In sala non ci fu neppure una sedia in grado di restare al posto suo, e l’ultima pregunta diventò la prima di altre cento e forse mille sparate tutte insieme da quella folla di signori con un cartellino al collo che chiedeva di saperne di più. Tutto in diretta via satellite, l’ha detto la televisione, allora è vero. Messi al Napoli. E dieci secondi dopo giunse notizia che un ristorante aveva inserito nel menu la pizza Messi; che un maestro di musica aveva composto un inno dal titolo “E Lionello è meglio ‘e Pelè”; che c’erano code fuori le ricevitorie per giocarsi il terno secco 10-Messi, 38-la pulce e '72-'a meraviglia; che una sfilata di ciucci vestiti d’azzurro si stava incamminando verso il Vesuvio; che i cinesi avevano venduto non si sa quanti quintali di fuochi d’artificio e se li stavano sparando a mare; che nei festeggiamenti uno aveva sparato a un altro in mezzo a chissà quale quartiere; che una tv locale stava trasmettendo tutti i gol dell'argentino catturati su youtube e messi in onda; che il presidente De Laurentiis voleva costruire uno stadio nuovo in mezzo al golfo. Le solite cose, insomma.
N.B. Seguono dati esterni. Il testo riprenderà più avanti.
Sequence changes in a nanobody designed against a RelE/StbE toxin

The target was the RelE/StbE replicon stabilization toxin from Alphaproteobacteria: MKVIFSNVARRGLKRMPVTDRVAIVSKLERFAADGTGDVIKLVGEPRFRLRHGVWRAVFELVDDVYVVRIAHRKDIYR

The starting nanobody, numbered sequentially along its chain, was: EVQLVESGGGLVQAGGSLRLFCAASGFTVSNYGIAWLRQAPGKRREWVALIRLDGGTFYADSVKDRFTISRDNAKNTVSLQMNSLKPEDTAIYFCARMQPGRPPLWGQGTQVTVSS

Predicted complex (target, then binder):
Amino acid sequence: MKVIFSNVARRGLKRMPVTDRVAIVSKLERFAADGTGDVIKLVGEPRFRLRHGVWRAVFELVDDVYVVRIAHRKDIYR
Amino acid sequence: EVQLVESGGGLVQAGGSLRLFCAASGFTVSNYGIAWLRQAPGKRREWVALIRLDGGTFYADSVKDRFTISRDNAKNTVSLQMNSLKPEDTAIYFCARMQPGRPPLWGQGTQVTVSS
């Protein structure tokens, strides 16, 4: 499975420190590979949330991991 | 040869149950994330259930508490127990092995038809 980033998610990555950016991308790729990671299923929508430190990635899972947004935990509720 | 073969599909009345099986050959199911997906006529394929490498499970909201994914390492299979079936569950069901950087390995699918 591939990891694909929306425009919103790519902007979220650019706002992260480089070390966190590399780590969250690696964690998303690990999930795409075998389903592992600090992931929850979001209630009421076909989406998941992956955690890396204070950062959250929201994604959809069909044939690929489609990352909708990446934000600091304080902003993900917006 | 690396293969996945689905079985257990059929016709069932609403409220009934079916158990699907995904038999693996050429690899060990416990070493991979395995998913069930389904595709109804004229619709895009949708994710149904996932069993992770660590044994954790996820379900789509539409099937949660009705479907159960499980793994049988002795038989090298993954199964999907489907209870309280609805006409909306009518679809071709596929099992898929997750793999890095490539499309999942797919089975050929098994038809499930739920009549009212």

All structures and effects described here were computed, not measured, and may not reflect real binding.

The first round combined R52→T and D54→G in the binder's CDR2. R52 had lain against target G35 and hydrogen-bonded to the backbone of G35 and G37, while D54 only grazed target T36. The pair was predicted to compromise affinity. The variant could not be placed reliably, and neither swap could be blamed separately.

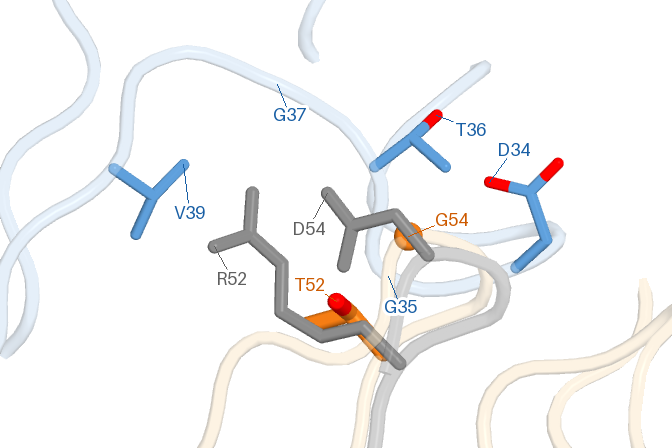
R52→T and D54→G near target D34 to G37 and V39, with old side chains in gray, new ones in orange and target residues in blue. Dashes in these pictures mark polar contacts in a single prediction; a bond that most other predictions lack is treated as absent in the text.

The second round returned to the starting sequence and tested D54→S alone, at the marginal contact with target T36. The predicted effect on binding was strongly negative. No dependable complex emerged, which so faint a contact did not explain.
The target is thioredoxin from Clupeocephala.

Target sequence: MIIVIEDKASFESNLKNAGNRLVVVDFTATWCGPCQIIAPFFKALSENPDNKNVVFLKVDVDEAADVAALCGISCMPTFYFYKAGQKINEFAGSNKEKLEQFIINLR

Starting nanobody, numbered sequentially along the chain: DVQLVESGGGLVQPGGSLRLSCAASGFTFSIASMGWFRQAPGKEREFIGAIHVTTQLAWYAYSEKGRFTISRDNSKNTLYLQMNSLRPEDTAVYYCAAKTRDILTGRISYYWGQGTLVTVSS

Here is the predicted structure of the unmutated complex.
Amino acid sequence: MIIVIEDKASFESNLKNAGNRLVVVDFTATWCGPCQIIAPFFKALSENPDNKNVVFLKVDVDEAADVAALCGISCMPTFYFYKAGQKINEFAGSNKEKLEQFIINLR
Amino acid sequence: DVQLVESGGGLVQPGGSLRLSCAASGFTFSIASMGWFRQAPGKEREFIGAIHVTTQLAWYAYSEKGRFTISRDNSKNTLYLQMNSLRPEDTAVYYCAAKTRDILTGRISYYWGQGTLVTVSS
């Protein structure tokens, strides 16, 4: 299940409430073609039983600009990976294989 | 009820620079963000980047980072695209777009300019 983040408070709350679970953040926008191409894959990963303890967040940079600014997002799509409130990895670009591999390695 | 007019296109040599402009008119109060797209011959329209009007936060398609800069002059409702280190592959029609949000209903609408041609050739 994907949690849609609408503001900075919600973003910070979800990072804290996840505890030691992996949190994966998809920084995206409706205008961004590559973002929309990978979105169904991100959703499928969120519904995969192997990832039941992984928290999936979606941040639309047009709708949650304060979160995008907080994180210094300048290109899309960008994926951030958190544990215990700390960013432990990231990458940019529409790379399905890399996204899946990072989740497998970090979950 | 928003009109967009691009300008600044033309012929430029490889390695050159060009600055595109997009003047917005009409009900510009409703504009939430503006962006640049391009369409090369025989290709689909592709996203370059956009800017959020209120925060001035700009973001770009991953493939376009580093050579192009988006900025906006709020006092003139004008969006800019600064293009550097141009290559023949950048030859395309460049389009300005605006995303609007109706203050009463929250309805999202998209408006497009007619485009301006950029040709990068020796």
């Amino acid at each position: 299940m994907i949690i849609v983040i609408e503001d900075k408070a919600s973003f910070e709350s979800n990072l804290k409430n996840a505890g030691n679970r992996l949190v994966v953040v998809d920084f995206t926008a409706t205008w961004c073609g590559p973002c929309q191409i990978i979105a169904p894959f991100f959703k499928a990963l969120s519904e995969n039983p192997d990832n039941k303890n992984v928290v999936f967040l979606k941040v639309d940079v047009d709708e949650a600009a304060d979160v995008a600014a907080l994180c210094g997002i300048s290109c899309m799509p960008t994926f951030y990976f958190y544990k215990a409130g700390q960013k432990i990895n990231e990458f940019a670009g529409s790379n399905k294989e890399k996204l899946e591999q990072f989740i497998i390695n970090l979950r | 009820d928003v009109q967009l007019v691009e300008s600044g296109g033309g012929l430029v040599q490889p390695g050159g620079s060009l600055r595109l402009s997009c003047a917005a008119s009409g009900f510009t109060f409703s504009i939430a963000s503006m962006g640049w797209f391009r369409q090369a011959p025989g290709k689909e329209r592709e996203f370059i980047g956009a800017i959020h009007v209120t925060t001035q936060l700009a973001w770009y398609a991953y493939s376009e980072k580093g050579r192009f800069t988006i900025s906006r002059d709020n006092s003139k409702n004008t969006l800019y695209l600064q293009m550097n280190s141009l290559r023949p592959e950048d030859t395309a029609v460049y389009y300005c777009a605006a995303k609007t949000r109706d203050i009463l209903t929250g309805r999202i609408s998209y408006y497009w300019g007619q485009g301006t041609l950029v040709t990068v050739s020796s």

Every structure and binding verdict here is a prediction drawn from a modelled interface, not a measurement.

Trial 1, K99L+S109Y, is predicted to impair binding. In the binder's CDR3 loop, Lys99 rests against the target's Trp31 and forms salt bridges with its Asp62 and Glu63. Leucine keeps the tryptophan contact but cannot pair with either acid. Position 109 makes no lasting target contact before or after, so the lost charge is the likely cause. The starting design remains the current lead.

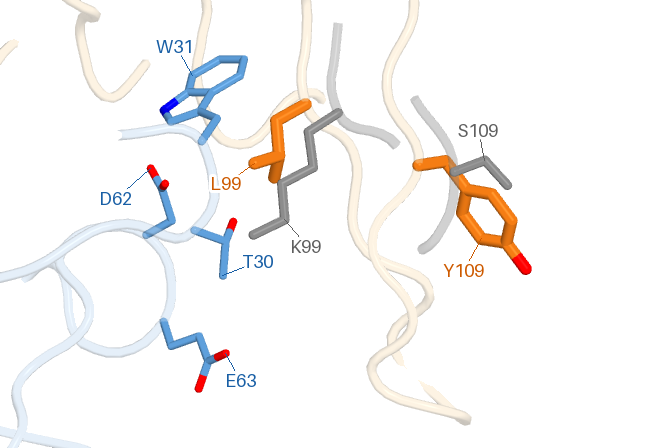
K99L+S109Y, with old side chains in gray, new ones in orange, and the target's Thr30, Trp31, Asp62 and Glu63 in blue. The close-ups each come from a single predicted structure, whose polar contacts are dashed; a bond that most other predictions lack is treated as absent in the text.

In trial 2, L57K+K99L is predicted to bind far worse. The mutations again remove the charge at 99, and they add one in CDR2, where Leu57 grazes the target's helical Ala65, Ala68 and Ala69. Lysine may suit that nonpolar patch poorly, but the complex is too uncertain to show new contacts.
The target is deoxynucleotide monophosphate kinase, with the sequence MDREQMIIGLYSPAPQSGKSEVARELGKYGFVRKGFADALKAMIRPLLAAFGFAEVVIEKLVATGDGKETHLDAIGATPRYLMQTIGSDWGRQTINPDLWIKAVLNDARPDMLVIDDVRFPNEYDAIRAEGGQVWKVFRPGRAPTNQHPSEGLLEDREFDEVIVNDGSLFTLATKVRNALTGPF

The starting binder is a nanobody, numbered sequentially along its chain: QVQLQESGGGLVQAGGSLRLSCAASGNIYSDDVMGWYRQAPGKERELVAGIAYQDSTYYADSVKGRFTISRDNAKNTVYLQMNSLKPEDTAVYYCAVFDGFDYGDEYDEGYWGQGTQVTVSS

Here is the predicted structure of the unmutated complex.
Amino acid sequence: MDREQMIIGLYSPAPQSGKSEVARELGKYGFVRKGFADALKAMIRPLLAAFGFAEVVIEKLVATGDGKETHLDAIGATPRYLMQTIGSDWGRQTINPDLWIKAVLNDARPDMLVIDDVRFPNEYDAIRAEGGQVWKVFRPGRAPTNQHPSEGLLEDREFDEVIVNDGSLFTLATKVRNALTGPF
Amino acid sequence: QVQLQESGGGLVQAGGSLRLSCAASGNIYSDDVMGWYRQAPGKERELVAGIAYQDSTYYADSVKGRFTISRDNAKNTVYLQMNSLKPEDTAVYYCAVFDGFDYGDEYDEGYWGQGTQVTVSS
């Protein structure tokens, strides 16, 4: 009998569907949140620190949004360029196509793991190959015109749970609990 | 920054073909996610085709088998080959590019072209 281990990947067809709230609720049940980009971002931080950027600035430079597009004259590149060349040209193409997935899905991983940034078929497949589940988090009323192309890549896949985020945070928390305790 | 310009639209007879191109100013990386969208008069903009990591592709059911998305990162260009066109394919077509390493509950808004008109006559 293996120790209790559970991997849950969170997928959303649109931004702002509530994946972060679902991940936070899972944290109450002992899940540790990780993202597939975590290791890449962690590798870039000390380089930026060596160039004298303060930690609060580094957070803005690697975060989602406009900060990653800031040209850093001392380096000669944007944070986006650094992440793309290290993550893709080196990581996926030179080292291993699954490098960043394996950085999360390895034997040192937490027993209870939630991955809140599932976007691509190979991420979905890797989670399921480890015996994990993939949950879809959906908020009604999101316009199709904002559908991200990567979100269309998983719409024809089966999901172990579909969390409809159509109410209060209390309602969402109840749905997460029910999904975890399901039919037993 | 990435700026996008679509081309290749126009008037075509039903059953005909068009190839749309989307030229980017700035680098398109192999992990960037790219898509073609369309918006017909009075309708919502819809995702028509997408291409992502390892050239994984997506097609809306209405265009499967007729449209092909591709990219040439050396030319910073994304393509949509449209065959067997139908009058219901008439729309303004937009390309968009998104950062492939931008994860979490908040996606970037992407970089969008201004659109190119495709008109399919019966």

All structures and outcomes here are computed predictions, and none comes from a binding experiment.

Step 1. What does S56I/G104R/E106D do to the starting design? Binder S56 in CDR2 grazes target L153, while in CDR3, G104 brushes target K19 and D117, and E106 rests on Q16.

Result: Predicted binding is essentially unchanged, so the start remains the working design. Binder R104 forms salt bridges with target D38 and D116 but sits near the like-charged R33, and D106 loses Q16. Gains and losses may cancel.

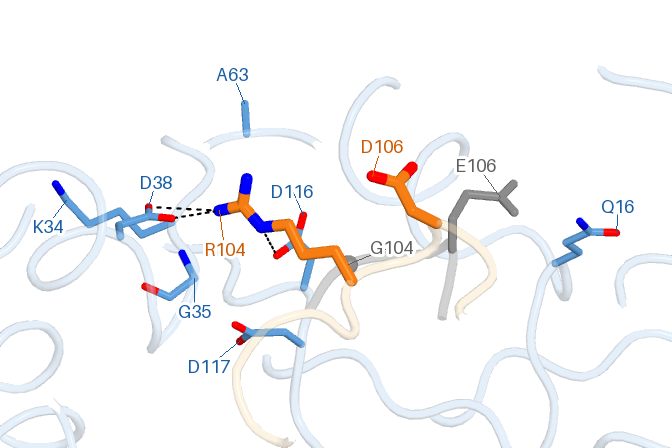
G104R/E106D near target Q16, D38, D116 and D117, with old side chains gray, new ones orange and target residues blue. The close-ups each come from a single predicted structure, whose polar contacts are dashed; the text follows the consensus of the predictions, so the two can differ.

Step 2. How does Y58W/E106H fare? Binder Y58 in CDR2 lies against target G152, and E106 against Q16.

Leo spiegò che aveva pagato di tasca sua la clausola per rescindere il contratto col Barcellona. Perché voleva diventare più grande di Diego. E per diventare più grande di Diego doveva passare da Napoli. “Per far rivincere lo scudetto alla città?”, gli chiesero. No, fece lui con la testa. “Per farle vincere la prima Champions?”. No, fece lui con la testa. “Allora per farle vincere scudetto e Champions?”. Ma no, ma no. Fu allora che finalmente Leo spiegò. Diego gli aveva parlato di Napoli. Della città. Dei suoi fantasmi. Dei suoi corpi. Delle sue perle. Dei banchi di pegno. Della sua storia. Della sua miseria. Dei suoi incanti. Della sua puzza. Delle sue sirene. Dei suoi mostri. Delle sue femmine. Dei suoi femminielli. Delle sue ville. Delle sue baracche. Del suo cuore. Del suo sangue. Della sua merda. Dei suoi boia. Dei suoi artigiani. Dei suoi imbroglioni. Dei suoi sarti. Dei suoi magliari. Dei suoi barbieri. Ecco, disse Messi. Ecco perché vado a Napoli. Se voglio diventare più grande di Diego, non posso più andare avanti con questi capelli. Ho bisogno di un bravo barbiere.